BEGIN DATA RECORDS

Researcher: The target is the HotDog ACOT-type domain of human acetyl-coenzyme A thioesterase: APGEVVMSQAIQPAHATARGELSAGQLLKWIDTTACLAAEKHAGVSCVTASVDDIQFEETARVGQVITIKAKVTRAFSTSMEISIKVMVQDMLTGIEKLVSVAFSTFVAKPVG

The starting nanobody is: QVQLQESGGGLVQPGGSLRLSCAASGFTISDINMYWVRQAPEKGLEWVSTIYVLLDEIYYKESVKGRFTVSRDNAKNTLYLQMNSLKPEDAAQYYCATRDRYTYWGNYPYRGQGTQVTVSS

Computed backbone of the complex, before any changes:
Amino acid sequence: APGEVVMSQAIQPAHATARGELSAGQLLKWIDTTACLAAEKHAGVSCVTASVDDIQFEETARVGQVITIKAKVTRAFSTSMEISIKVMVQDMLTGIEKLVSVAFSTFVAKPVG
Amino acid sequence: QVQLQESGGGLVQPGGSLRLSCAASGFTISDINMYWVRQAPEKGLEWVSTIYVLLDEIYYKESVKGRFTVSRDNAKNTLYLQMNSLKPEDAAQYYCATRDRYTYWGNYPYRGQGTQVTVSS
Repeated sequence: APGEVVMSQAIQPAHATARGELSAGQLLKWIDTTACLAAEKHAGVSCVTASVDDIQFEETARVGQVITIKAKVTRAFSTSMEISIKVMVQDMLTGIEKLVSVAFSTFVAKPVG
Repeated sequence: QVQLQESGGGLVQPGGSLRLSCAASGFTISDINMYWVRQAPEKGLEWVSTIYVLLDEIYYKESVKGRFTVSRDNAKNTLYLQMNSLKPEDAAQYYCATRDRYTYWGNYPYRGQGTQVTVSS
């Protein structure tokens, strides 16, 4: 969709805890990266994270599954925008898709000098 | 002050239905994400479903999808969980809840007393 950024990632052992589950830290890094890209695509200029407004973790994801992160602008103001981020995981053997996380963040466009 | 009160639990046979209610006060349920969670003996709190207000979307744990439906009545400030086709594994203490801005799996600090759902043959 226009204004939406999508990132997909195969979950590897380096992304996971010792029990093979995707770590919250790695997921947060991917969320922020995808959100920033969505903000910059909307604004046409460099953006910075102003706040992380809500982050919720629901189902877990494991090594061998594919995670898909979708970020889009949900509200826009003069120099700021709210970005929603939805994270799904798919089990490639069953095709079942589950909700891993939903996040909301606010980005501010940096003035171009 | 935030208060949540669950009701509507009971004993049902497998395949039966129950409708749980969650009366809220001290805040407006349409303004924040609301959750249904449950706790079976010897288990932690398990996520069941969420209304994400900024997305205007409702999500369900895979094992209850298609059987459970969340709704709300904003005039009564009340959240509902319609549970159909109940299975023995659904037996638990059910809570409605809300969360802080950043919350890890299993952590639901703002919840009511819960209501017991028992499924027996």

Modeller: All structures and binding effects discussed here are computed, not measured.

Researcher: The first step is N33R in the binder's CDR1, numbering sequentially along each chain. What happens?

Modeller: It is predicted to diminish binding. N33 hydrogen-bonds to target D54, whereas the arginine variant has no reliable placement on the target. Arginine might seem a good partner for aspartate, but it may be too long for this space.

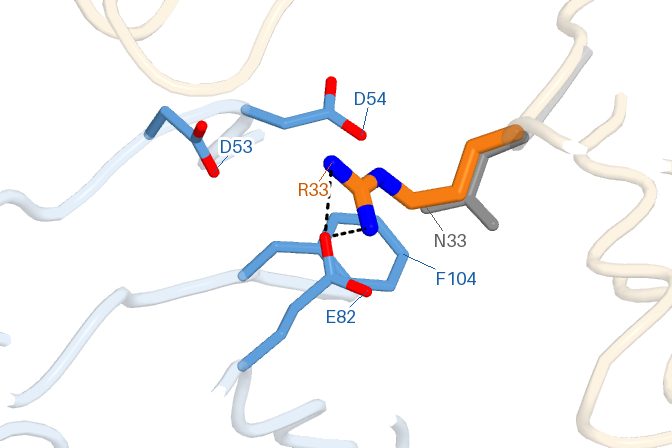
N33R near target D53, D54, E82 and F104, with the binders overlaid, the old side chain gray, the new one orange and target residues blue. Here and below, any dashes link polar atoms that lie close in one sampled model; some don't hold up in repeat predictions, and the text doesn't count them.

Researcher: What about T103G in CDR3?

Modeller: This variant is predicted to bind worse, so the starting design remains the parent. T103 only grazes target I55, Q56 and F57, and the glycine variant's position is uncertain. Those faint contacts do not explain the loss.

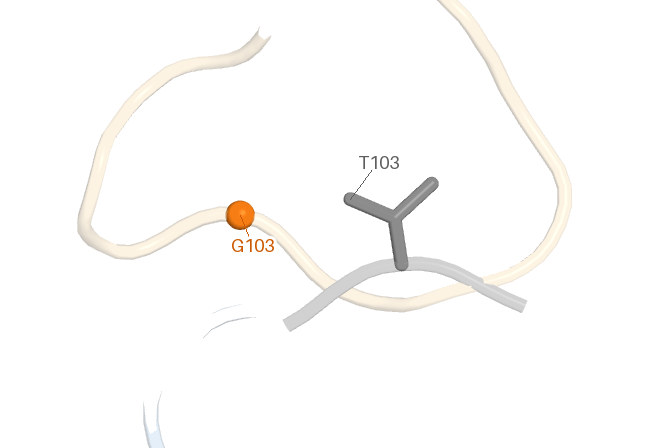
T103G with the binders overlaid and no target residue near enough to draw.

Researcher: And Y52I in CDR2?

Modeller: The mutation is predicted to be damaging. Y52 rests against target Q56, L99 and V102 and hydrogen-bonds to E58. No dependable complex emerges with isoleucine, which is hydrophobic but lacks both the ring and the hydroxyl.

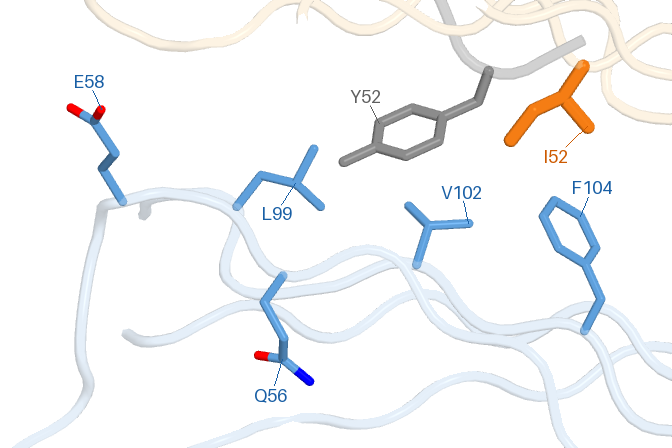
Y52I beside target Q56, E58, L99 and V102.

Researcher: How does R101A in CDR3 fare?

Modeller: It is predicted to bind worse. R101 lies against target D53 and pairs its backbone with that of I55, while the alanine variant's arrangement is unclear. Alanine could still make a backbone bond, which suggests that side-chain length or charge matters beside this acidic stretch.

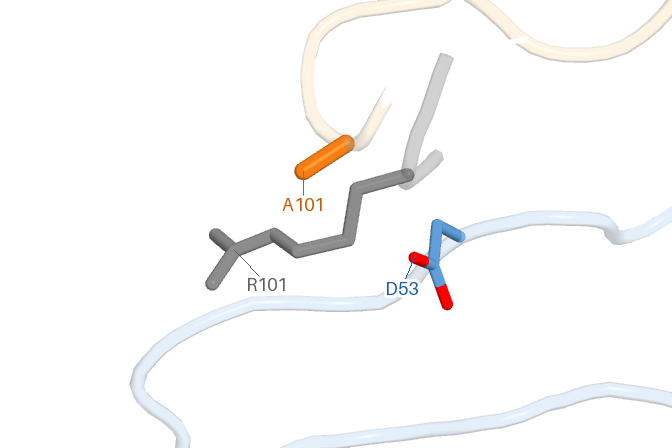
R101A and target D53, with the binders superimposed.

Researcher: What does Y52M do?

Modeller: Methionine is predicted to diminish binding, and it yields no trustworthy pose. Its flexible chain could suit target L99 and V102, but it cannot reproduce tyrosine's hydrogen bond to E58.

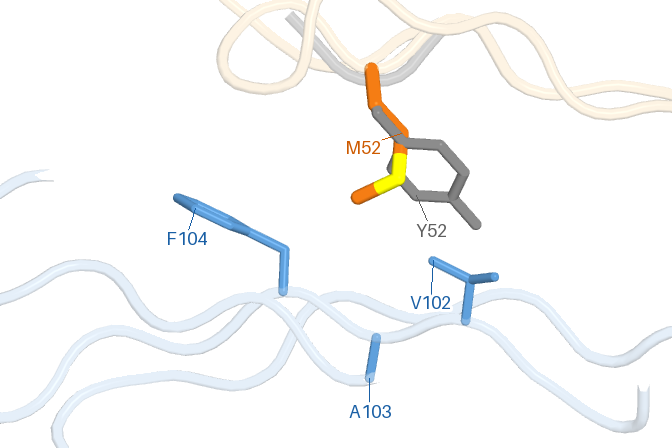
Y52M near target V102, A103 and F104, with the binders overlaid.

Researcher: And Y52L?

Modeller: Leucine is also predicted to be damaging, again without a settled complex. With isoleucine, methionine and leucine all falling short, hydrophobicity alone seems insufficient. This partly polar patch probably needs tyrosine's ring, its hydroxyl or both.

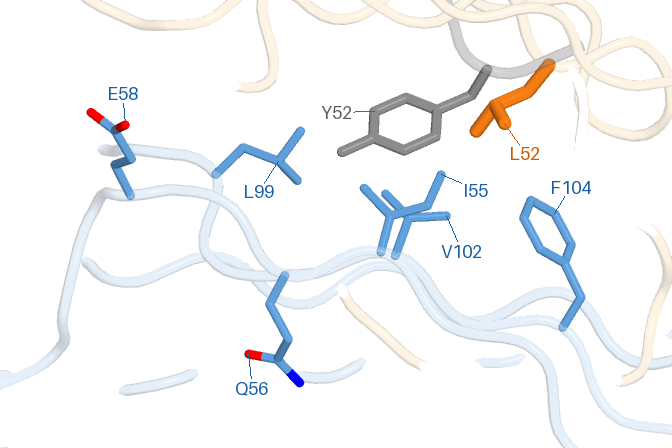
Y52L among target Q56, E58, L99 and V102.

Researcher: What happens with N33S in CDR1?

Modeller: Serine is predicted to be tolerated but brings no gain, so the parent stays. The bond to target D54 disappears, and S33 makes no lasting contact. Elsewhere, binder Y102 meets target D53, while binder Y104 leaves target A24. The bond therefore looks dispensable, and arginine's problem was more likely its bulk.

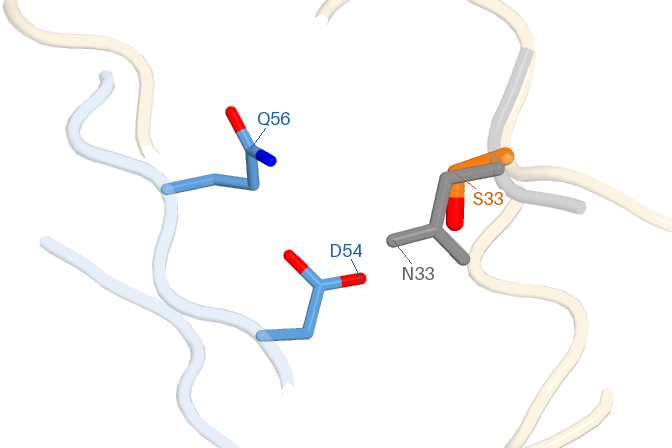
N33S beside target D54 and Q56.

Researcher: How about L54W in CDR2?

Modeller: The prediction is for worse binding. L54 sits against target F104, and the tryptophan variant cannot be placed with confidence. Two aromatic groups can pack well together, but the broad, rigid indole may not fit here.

END DATA RECORDS

▶ INSTRUCTIONS FOR THE TASK: Restrict the output to the lines from the one with "Modeller: Leucine is" through the last line of the material above. Print them exactly, leaving out every picture.

▶ RESPONSE TO THIS EXERCISE:
Modeller: Leucine is also predicted to be damaging, again without a settled complex. With isoleucine, methionine and leucine all falling short, hydrophobicity alone seems insufficient. This partly polar patch probably needs tyrosine's ring, its hydroxyl or both.

Y52L among target Q56, E58, L99 and V102.

Researcher: What happens with N33S in CDR1?

Modeller: Serine is predicted to be tolerated but brings no gain, so the parent stays. The bond to target D54 disappears, and S33 makes no lasting contact. Elsewhere, binder Y102 meets target D53, while binder Y104 leaves target A24. The bond therefore looks dispensable, and arginine's problem was more likely its bulk.

N33S beside target D54 and Q56.

Researcher: How about L54W in CDR2?

Modeller: The prediction is for worse binding. L54 sits against target F104, and the tryptophan variant cannot be placed with confidence. Two aromatic groups can pack well together, but the broad, rigid indole may not fit here.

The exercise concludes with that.